- **YOUR ASSIGNMENT**
Using the data beneath this instruction, retype only the lines from the one that contains "A: Mainly along" down to the one that contains "Q: Binder H54", both included, exactly as they appear.

- **EXTRACTED INFORMATION**
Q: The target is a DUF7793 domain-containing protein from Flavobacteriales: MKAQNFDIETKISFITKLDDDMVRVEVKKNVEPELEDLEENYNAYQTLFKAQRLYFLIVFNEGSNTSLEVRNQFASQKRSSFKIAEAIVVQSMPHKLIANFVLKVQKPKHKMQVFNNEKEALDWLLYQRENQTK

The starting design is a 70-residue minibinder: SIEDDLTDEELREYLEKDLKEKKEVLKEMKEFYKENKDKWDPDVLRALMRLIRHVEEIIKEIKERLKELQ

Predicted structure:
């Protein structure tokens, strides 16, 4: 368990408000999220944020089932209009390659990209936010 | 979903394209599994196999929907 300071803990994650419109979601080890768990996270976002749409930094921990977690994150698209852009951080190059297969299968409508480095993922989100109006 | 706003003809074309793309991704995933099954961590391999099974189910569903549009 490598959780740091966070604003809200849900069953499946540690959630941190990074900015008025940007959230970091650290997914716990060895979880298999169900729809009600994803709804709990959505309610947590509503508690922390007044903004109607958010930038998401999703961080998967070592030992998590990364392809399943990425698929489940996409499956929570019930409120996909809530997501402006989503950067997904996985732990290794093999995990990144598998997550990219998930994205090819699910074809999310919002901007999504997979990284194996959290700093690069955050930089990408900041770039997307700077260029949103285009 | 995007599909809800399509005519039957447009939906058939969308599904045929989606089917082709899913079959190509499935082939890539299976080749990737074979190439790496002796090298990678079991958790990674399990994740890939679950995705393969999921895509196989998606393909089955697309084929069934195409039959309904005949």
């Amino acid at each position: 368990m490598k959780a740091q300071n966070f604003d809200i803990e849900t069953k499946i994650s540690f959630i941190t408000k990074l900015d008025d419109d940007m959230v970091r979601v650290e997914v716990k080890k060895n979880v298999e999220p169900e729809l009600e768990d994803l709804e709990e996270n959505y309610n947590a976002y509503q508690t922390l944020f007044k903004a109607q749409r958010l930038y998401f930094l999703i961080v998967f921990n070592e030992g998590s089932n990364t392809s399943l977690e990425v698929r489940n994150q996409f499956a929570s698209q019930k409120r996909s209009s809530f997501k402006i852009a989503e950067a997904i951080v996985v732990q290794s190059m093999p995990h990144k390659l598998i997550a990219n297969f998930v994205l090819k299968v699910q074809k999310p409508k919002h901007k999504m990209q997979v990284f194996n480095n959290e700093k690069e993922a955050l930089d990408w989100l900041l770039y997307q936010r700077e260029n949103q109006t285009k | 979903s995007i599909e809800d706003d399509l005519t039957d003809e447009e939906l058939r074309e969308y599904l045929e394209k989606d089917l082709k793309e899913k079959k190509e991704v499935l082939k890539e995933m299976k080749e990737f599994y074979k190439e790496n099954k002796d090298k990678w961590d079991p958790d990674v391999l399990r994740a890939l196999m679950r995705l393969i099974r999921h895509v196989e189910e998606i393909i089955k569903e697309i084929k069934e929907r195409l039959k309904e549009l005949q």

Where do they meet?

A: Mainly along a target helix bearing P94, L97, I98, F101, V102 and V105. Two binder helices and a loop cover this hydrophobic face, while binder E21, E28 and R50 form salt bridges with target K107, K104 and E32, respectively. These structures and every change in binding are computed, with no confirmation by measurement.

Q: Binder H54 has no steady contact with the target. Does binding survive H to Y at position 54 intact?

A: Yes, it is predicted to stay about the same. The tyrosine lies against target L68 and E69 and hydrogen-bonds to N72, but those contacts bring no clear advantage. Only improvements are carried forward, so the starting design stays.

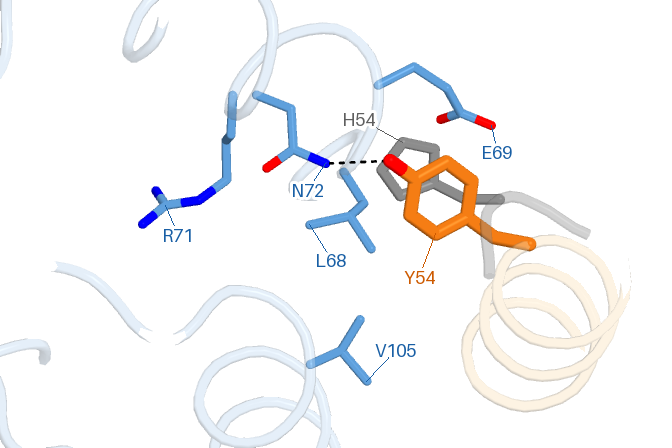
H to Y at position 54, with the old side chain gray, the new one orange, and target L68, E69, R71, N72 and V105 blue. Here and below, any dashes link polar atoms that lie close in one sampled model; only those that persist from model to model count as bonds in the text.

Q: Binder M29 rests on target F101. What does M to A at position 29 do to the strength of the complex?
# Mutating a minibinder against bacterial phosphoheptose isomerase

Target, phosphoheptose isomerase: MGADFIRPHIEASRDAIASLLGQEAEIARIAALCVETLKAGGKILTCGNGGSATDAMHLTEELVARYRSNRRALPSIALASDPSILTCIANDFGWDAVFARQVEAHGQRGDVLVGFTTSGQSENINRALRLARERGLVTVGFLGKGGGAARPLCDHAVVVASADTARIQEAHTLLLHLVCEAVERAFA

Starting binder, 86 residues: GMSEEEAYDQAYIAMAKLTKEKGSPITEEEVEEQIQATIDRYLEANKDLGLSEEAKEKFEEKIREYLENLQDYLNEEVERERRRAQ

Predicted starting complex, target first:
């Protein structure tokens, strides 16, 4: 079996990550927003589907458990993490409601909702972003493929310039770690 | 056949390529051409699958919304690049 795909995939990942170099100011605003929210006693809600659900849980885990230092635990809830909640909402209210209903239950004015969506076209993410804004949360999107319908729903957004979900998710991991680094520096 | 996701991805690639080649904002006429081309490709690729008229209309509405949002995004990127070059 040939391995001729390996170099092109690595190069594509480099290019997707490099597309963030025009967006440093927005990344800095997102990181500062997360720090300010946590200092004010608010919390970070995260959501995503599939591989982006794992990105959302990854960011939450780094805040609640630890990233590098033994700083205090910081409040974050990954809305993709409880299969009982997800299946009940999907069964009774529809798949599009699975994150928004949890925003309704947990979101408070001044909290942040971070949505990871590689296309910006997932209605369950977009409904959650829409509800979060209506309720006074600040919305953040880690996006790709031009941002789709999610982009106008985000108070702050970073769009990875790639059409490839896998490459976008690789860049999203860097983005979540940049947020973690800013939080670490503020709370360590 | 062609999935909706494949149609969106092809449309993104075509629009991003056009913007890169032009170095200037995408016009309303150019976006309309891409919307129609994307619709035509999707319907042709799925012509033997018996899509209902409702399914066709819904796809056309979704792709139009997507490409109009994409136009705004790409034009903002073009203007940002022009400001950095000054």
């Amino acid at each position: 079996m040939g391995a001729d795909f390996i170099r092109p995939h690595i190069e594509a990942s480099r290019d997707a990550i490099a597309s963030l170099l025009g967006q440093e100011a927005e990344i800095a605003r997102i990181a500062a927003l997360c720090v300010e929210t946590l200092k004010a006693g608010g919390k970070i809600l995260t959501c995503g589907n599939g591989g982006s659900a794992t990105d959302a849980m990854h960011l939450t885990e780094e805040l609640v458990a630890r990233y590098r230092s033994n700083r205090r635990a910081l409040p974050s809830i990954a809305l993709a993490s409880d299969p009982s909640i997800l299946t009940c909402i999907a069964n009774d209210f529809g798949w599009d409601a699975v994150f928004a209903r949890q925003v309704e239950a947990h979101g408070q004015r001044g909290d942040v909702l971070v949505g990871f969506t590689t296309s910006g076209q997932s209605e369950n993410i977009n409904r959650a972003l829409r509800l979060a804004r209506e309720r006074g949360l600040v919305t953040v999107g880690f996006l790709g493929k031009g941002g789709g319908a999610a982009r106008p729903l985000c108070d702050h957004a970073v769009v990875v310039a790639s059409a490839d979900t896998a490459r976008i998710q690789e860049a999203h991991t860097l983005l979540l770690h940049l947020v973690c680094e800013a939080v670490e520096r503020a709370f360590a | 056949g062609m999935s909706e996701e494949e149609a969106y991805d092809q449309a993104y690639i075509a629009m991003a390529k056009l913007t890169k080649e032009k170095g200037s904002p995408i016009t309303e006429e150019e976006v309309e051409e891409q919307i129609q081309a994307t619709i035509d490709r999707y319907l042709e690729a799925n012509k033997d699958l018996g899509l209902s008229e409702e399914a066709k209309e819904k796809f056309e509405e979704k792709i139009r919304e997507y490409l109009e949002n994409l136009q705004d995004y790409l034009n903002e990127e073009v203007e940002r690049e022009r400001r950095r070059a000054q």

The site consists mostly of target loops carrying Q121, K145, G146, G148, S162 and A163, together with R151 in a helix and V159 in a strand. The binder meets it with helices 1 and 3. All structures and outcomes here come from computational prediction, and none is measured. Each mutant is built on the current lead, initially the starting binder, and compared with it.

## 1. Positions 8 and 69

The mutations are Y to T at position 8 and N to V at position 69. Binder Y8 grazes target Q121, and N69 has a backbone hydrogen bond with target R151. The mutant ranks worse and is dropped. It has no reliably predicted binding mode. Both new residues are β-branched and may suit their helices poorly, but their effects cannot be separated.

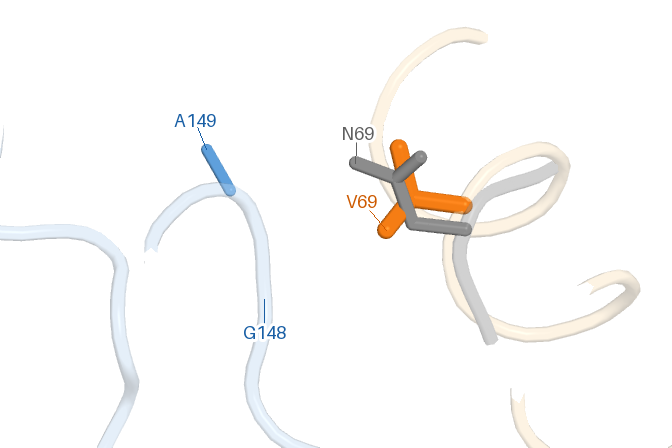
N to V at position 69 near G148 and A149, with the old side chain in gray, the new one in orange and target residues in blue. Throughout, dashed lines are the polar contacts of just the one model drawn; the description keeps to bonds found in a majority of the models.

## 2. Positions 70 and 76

- **TASK SOLUTION**
A: Mainly along a target helix bearing P94, L97, I98, F101, V102 and V105. Two binder helices and a loop cover this hydrophobic face, while binder E21, E28 and R50 form salt bridges with target K107, K104 and E32, respectively. These structures and every change in binding are computed, with no confirmation by measurement.

Q: Binder H54 has no steady contact with the target. Does binding survive H to Y at position 54 intact?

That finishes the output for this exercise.